PROBLEM TO WORK ON
Pull every line holding the word "draw" from the data below and copy it.

Saved entries
◆ ◆ ◆ ◆ ◆ ◆ ◆

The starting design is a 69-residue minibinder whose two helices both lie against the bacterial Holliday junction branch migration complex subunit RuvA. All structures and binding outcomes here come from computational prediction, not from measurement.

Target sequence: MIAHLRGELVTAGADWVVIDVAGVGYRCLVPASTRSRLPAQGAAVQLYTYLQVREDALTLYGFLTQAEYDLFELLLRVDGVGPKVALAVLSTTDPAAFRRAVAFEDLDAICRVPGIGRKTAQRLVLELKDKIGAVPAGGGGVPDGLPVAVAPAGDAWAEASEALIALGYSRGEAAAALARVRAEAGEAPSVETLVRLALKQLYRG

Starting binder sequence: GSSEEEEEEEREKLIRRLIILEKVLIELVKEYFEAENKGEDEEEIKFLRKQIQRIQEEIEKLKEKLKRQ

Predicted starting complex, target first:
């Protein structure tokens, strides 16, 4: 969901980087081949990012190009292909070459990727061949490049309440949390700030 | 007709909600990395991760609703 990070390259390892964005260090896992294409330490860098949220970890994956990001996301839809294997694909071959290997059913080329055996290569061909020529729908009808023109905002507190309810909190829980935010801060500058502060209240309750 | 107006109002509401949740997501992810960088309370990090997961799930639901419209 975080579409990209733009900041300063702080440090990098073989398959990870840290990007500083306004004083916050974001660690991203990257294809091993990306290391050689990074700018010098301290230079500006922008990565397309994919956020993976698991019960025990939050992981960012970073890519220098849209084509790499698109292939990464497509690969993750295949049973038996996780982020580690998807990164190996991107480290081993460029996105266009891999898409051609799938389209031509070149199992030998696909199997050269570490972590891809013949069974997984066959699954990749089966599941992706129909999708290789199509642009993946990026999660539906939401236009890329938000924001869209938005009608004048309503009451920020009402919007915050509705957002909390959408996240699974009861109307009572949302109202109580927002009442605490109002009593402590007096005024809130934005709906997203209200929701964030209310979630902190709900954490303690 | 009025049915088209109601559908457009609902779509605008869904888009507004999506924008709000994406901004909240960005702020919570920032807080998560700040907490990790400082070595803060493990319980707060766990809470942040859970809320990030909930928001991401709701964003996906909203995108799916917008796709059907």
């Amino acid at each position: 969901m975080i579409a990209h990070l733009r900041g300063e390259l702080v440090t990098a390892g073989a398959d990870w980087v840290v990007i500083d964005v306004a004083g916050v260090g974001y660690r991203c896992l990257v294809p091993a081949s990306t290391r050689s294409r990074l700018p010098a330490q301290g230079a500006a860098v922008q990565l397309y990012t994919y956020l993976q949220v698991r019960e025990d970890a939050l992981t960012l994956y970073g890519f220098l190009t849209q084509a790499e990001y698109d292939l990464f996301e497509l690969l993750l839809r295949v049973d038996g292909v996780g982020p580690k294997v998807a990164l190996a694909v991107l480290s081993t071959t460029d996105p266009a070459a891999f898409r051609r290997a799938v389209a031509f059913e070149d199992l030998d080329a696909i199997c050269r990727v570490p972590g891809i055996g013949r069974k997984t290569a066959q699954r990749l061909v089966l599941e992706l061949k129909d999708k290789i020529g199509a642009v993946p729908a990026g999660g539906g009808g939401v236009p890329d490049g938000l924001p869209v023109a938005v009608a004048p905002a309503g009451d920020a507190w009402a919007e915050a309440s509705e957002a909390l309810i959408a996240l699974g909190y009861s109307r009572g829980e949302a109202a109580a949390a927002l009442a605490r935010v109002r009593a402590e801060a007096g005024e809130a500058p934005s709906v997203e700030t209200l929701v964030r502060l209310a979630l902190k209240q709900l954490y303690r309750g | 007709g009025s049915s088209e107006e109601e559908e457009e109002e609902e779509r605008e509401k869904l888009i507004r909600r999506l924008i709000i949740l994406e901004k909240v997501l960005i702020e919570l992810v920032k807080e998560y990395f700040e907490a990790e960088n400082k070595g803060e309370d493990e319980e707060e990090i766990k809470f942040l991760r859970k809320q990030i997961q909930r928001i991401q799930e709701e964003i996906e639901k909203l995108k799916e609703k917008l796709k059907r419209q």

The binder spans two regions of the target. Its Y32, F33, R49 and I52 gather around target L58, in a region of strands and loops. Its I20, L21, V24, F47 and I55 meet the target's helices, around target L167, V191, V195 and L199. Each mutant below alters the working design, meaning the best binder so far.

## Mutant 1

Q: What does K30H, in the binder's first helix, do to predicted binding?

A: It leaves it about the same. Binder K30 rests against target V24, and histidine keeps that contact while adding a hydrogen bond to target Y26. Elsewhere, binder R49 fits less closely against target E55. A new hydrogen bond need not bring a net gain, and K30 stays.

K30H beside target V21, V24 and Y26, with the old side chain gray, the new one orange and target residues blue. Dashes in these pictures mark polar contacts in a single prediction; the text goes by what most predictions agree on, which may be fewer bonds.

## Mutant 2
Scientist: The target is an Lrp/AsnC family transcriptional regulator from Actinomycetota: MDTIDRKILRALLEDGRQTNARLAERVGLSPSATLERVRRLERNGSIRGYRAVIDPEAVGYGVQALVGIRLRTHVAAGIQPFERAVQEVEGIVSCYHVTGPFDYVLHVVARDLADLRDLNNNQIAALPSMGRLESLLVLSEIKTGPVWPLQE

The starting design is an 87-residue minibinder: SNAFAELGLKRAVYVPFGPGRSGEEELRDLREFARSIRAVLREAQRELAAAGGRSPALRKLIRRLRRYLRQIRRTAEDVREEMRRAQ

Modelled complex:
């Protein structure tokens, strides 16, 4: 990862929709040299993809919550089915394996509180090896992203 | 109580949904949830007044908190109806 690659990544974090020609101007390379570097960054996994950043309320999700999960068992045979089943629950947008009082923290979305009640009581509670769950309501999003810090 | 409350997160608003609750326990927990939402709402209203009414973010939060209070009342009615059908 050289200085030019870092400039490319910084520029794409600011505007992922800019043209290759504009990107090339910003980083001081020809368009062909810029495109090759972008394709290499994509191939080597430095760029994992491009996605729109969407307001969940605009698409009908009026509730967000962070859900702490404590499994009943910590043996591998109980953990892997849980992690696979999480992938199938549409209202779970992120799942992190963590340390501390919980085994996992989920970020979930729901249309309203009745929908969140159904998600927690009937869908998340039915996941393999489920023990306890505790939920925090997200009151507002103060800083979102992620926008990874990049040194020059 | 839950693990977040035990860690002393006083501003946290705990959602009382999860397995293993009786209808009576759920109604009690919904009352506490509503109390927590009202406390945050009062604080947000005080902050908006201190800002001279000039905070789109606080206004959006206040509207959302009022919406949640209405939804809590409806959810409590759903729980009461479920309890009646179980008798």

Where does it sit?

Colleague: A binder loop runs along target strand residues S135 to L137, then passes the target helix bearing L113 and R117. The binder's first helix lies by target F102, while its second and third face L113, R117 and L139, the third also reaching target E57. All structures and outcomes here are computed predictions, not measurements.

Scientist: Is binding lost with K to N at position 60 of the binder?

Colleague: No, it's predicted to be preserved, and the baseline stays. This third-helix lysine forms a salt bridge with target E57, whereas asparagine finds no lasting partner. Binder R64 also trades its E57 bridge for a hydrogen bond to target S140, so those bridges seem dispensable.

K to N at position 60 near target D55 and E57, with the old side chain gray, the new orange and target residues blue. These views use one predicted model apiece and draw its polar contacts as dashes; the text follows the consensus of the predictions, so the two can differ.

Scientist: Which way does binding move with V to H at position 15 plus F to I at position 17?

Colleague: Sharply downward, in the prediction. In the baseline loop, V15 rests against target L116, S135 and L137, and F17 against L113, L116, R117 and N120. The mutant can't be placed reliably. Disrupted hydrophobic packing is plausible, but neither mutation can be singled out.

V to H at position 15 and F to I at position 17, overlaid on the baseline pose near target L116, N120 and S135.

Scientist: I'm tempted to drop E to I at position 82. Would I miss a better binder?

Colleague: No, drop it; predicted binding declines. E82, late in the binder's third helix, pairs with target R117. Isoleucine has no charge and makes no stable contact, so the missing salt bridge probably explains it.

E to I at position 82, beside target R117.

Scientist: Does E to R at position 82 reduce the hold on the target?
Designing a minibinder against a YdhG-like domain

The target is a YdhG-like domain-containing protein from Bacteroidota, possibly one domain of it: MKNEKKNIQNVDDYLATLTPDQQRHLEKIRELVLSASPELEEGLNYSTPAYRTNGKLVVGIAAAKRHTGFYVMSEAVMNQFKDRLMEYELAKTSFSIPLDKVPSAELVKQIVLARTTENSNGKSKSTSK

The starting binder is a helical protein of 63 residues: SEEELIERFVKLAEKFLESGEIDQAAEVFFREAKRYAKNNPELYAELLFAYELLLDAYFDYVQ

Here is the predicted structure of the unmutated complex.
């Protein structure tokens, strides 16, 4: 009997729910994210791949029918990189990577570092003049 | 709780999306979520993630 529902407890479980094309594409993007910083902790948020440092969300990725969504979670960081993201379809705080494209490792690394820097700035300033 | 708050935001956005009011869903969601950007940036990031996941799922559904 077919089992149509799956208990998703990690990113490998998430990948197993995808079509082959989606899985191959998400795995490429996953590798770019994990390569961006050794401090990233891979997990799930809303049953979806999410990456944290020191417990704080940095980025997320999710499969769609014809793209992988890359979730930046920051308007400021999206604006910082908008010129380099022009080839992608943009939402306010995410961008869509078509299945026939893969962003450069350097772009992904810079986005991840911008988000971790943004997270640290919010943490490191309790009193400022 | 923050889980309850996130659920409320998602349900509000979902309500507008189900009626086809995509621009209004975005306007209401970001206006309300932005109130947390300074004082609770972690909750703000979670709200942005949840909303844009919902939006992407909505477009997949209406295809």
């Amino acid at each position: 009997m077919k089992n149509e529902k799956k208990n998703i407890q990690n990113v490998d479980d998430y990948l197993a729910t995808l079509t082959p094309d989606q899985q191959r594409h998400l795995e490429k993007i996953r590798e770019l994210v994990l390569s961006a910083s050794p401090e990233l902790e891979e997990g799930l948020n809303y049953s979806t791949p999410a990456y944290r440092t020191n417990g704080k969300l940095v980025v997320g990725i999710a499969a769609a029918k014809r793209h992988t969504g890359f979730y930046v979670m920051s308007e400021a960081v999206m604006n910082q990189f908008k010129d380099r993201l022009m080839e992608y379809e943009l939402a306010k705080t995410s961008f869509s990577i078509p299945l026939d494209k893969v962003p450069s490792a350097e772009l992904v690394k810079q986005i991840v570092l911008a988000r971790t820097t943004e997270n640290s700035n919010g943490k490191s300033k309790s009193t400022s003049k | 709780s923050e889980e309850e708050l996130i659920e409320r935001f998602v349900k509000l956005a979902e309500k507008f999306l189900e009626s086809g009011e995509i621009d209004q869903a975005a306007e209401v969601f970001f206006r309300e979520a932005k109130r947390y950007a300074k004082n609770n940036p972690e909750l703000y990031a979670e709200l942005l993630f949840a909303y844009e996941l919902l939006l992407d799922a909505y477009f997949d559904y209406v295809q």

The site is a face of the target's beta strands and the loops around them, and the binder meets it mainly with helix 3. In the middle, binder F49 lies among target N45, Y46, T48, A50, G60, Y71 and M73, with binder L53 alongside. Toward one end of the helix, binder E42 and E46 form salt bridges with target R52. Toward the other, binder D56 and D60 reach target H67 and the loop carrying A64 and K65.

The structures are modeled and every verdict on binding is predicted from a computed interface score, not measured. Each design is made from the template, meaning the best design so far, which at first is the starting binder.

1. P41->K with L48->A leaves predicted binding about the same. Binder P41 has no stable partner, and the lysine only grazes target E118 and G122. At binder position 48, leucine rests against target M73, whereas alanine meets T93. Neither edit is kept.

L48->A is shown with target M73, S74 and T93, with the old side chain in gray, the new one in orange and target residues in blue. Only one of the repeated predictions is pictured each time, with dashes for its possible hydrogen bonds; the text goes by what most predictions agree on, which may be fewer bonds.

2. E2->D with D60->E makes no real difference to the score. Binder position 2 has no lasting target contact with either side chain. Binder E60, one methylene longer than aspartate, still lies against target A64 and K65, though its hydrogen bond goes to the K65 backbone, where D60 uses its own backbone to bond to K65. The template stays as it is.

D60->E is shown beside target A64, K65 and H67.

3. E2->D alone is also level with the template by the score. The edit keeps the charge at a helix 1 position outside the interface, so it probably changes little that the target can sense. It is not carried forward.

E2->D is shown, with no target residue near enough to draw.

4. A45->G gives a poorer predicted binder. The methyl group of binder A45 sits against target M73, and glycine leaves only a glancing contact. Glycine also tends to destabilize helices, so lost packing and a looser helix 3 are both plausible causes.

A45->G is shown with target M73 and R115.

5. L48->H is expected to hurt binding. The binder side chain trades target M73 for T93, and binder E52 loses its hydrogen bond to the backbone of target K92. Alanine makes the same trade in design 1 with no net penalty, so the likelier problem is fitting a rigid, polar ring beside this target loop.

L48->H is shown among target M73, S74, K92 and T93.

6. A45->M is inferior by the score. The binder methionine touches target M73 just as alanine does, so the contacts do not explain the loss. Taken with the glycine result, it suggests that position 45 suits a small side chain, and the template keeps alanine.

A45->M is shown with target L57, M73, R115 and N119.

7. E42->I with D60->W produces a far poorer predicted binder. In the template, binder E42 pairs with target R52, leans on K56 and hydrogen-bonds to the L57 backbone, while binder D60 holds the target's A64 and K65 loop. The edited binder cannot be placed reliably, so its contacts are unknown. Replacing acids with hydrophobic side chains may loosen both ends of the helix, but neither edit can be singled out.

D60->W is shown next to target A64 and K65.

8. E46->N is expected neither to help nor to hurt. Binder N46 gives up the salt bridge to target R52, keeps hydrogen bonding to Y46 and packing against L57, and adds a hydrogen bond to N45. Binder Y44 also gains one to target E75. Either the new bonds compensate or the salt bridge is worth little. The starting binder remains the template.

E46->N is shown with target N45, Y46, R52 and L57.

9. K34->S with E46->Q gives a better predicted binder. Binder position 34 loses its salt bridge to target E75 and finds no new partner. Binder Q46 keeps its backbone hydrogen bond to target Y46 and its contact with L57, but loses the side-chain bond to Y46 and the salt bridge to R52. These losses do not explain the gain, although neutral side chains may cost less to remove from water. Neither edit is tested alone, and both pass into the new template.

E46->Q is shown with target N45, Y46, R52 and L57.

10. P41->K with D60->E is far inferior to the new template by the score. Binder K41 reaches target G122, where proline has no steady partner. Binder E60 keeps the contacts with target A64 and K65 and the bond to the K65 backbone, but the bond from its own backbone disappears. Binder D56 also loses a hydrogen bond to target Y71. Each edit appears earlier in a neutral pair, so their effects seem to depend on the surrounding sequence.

◆ ◆ ◆ ◆ ◆ ◆ ◆

SOLUTION TO THIS TASK
K to N at position 60 near target D55 and E57, with the old side chain gray, the new orange and target residues blue. These views use one predicted model apiece and draw its polar contacts as dashes; the text follows the consensus of the predictions, so the two can differ.
E2->D is shown, with no target residue near enough to draw.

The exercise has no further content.